Saved entries:
= = = = = = =
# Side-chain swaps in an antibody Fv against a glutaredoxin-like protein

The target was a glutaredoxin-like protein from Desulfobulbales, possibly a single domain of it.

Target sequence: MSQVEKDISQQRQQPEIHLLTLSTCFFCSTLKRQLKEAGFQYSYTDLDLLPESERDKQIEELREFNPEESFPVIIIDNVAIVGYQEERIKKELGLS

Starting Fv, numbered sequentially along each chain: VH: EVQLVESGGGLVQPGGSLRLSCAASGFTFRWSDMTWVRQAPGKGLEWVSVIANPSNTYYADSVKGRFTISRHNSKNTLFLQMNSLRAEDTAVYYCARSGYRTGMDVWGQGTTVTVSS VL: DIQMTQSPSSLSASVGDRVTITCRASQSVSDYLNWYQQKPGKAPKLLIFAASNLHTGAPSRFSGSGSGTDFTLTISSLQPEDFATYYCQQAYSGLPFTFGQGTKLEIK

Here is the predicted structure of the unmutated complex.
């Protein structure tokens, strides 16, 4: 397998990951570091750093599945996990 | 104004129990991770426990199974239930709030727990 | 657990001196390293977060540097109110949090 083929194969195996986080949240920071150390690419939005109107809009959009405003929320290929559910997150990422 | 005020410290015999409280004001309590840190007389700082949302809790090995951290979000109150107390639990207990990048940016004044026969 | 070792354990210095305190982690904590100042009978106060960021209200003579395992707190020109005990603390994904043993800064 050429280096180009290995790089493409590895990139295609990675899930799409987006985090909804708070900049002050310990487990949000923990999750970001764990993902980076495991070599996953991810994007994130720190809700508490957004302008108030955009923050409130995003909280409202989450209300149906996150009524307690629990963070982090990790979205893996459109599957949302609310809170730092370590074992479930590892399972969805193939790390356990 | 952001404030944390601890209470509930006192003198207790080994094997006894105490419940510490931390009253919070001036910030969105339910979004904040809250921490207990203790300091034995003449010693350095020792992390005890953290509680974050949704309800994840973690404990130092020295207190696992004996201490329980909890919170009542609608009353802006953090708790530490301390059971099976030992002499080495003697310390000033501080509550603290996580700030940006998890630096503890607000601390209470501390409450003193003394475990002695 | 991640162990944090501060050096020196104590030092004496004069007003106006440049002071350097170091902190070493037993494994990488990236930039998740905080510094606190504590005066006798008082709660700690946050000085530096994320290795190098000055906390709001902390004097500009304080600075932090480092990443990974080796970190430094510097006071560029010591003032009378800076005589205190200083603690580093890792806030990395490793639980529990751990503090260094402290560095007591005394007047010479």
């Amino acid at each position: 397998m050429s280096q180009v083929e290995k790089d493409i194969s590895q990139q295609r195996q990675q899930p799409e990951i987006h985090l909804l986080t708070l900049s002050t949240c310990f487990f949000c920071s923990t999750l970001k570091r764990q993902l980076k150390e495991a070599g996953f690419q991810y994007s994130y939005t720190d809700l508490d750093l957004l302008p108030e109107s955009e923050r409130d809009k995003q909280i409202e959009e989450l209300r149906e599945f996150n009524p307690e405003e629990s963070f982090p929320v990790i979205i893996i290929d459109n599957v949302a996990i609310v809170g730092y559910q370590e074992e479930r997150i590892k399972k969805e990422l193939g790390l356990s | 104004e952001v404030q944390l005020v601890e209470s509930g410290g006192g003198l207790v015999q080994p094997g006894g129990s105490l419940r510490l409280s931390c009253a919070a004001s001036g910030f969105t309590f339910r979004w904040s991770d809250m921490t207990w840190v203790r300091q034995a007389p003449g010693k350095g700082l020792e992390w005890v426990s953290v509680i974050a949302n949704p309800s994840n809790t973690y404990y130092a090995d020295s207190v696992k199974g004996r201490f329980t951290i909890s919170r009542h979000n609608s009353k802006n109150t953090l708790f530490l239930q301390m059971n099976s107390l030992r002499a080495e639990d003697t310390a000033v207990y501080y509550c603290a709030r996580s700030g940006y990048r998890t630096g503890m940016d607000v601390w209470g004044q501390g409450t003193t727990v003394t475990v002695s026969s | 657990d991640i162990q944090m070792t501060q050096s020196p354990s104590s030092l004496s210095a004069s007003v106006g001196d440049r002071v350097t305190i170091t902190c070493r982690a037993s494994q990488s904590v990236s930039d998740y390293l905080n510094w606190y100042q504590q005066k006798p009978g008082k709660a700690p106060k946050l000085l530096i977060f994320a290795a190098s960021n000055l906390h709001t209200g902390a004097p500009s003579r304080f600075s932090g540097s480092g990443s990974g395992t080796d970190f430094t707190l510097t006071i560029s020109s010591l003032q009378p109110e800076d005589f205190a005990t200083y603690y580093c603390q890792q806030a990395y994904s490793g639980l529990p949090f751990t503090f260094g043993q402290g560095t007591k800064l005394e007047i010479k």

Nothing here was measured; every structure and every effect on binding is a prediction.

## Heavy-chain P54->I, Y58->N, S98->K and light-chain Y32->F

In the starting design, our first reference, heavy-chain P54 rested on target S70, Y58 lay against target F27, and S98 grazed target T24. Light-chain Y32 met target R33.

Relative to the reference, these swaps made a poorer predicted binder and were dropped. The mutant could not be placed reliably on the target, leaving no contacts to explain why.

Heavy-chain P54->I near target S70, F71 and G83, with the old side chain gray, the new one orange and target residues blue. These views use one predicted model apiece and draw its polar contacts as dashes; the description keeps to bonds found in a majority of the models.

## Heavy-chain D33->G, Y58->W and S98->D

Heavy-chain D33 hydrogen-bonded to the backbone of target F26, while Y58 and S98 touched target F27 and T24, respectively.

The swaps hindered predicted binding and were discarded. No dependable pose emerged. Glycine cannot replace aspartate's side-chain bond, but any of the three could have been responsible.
= = = = = = =
ASSIGNMENT
All of the lines above need to be given again exactly.

WRITTEN RESPONSE
# Side-chain swaps in an antibody Fv against a glutaredoxin-like protein

The target was a glutaredoxin-like protein from Desulfobulbales, possibly a single domain of it.

Target sequence: MSQVEKDISQQRQQPEIHLLTLSTCFFCSTLKRQLKEAGFQYSYTDLDLLPESERDKQIEELREFNPEESFPVIIIDNVAIVGYQEERIKKELGLS

Starting Fv, numbered sequentially along each chain: VH: EVQLVESGGGLVQPGGSLRLSCAASGFTFRWSDMTWVRQAPGKGLEWVSVIANPSNTYYADSVKGRFTISRHNSKNTLFLQMNSLRAEDTAVYYCARSGYRTGMDVWGQGTTVTVSS VL: DIQMTQSPSSLSASVGDRVTITCRASQSVSDYLNWYQQKPGKAPKLLIFAASNLHTGAPSRFSGSGSGTDFTLTISSLQPEDFATYYCQQAYSGLPFTFGQGTKLEIK

Here is the predicted structure of the unmutated complex.
């Protein structure tokens, strides 16, 4: 397998990951570091750093599945996990 | 104004129990991770426990199974239930709030727990 | 657990001196390293977060540097109110949090 083929194969195996986080949240920071150390690419939005109107809009959009405003929320290929559910997150990422 | 005020410290015999409280004001309590840190007389700082949302809790090995951290979000109150107390639990207990990048940016004044026969 | 070792354990210095305190982690904590100042009978106060960021209200003579395992707190020109005990603390994904043993800064 050429280096180009290995790089493409590895990139295609990675899930799409987006985090909804708070900049002050310990487990949000923990999750970001764990993902980076495991070599996953991810994007994130720190809700508490957004302008108030955009923050409130995003909280409202989450209300149906996150009524307690629990963070982090990790979205893996459109599957949302609310809170730092370590074992479930590892399972969805193939790390356990 | 952001404030944390601890209470509930006192003198207790080994094997006894105490419940510490931390009253919070001036910030969105339910979004904040809250921490207990203790300091034995003449010693350095020792992390005890953290509680974050949704309800994840973690404990130092020295207190696992004996201490329980909890919170009542609608009353802006953090708790530490301390059971099976030992002499080495003697310390000033501080509550603290996580700030940006998890630096503890607000601390209470501390409450003193003394475990002695 | 991640162990944090501060050096020196104590030092004496004069007003106006440049002071350097170091902190070493037993494994990488990236930039998740905080510094606190504590005066006798008082709660700690946050000085530096994320290795190098000055906390709001902390004097500009304080600075932090480092990443990974080796970190430094510097006071560029010591003032009378800076005589205190200083603690580093890792806030990395490793639980529990751990503090260094402290560095007591005394007047010479």
């Amino acid at each position: 397998m050429s280096q180009v083929e290995k790089d493409i194969s590895q990139q295609r195996q990675q899930p799409e990951i987006h985090l909804l986080t708070l900049s002050t949240c310990f487990f949000c920071s923990t999750l970001k570091r764990q993902l980076k150390e495991a070599g996953f690419q991810y994007s994130y939005t720190d809700l508490d750093l957004l302008p108030e109107s955009e923050r409130d809009k995003q909280i409202e959009e989450l209300r149906e599945f996150n009524p307690e405003e629990s963070f982090p929320v990790i979205i893996i290929d459109n599957v949302a996990i609310v809170g730092y559910q370590e074992e479930r997150i590892k399972k969805e990422l193939g790390l356990s | 104004e952001v404030q944390l005020v601890e209470s509930g410290g006192g003198l207790v015999q080994p094997g006894g129990s105490l419940r510490l409280s931390c009253a919070a004001s001036g910030f969105t309590f339910r979004w904040s991770d809250m921490t207990w840190v203790r300091q034995a007389p003449g010693k350095g700082l020792e992390w005890v426990s953290v509680i974050a949302n949704p309800s994840n809790t973690y404990y130092a090995d020295s207190v696992k199974g004996r201490f329980t951290i909890s919170r009542h979000n609608s009353k802006n109150t953090l708790f530490l239930q301390m059971n099976s107390l030992r002499a080495e639990d003697t310390a000033v207990y501080y509550c603290a709030r996580s700030g940006y990048r998890t630096g503890m940016d607000v601390w209470g004044q501390g409450t003193t727990v003394t475990v002695s026969s | 657990d991640i162990q944090m070792t501060q050096s020196p354990s104590s030092l004496s210095a004069s007003v106006g001196d440049r002071v350097t305190i170091t902190c070493r982690a037993s494994q990488s904590v990236s930039d998740y390293l905080n510094w606190y100042q504590q005066k006798p009978g008082k709660a700690p106060k946050l000085l530096i977060f994320a290795a190098s960021n000055l906390h709001t209200g902390a004097p500009s003579r304080f600075s932090g540097s480092g990443s990974g395992t080796d970190f430094t707190l510097t006071i560029s020109s010591l003032q009378p109110e800076d005589f205190a005990t200083y603690y580093c603390q890792q806030a990395y994904s490793g639980l529990p949090f751990t503090f260094g043993q402290g560095t007591k800064l005394e007047i010479k």

Nothing here was measured; every structure and every effect on binding is a prediction.

## Heavy-chain P54->I, Y58->N, S98->K and light-chain Y32->F

In the starting design, our first reference, heavy-chain P54 rested on target S70, Y58 lay against target F27, and S98 grazed target T24. Light-chain Y32 met target R33.

Relative to the reference, these swaps made a poorer predicted binder and were dropped. The mutant could not be placed reliably on the target, leaving no contacts to explain why.

Heavy-chain P54->I near target S70, F71 and G83, with the old side chain gray, the new one orange and target residues blue. These views use one predicted model apiece and draw its polar contacts as dashes; the description keeps to bonds found in a majority of the models.

## Heavy-chain D33->G, Y58->W and S98->D

Heavy-chain D33 hydrogen-bonded to the backbone of target F26, while Y58 and S98 touched target F27 and T24, respectively.

The swaps hindered predicted binding and were discarded. No dependable pose emerged. Glycine cannot replace aspartate's side-chain bond, but any of the three could have been responsible.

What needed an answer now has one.